[Entries taken from a collection]
____________________

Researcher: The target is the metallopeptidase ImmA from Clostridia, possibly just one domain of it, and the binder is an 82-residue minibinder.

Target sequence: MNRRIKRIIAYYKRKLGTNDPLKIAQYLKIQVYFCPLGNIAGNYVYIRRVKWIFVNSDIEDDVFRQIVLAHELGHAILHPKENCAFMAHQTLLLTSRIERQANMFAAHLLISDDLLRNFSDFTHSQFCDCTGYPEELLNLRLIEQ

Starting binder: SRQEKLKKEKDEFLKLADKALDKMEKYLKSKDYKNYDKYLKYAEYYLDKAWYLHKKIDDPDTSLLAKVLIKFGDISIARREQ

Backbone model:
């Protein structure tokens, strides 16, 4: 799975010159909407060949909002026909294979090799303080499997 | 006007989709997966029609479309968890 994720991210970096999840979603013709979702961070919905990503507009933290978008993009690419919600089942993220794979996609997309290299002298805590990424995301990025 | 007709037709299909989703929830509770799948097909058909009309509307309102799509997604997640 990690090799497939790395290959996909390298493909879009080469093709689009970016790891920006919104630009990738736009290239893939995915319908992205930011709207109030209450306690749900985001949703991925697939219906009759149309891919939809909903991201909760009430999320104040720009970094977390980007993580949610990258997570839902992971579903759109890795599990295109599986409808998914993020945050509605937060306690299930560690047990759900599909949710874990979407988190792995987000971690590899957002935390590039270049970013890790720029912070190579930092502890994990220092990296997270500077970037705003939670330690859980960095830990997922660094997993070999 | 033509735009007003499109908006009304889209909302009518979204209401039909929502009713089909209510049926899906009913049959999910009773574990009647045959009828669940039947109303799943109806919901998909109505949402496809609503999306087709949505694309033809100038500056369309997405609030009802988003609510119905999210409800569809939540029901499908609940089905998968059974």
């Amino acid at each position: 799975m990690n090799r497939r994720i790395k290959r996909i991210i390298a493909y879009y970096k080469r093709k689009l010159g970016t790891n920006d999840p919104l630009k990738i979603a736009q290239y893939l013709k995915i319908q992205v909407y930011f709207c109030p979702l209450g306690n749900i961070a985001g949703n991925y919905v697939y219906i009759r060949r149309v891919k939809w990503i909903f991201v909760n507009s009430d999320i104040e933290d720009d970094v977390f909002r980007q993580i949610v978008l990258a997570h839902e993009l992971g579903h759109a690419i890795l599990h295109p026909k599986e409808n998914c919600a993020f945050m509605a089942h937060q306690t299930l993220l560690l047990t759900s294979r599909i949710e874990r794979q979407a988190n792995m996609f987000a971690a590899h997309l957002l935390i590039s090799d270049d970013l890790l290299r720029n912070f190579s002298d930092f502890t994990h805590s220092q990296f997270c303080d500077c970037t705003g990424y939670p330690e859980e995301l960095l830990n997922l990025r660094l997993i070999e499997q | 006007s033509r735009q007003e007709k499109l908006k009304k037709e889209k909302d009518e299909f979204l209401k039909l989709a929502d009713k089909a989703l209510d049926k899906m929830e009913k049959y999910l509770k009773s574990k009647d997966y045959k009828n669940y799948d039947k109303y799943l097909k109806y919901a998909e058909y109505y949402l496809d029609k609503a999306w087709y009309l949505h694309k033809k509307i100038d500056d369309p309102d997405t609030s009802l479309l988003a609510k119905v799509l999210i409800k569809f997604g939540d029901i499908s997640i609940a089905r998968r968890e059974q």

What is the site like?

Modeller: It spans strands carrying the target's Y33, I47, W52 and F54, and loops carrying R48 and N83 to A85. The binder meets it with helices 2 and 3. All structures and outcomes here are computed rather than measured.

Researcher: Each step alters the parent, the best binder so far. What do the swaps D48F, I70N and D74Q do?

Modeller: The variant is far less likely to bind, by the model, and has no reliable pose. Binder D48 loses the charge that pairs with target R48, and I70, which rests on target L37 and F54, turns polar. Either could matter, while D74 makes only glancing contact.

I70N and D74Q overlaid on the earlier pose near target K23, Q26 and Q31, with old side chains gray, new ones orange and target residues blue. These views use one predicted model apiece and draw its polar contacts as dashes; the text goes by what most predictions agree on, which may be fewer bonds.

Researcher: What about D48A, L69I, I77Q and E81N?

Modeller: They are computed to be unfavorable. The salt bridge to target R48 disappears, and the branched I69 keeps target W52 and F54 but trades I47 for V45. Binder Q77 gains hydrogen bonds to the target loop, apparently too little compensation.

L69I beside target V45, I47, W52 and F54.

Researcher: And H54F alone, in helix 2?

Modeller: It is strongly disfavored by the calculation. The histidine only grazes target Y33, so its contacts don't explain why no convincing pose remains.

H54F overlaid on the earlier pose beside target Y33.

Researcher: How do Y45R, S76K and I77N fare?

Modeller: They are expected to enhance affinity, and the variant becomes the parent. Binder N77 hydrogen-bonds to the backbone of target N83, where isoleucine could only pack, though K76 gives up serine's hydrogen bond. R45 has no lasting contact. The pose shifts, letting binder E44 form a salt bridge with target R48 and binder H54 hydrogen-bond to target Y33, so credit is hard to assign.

____________________

Aim of the task: Show all lines above that contain "Researcher".

Exercise answer:
Researcher: The target is the metallopeptidase ImmA from Clostridia, possibly just one domain of it, and the binder is an 82-residue minibinder.
Researcher: Each step alters the parent, the best binder so far. What do the swaps D48F, I70N and D74Q do?
Researcher: What about D48A, L69I, I77Q and E81N?
Researcher: And H54F alone, in helix 2?
Researcher: How do Y45R, S76K and I77N fare?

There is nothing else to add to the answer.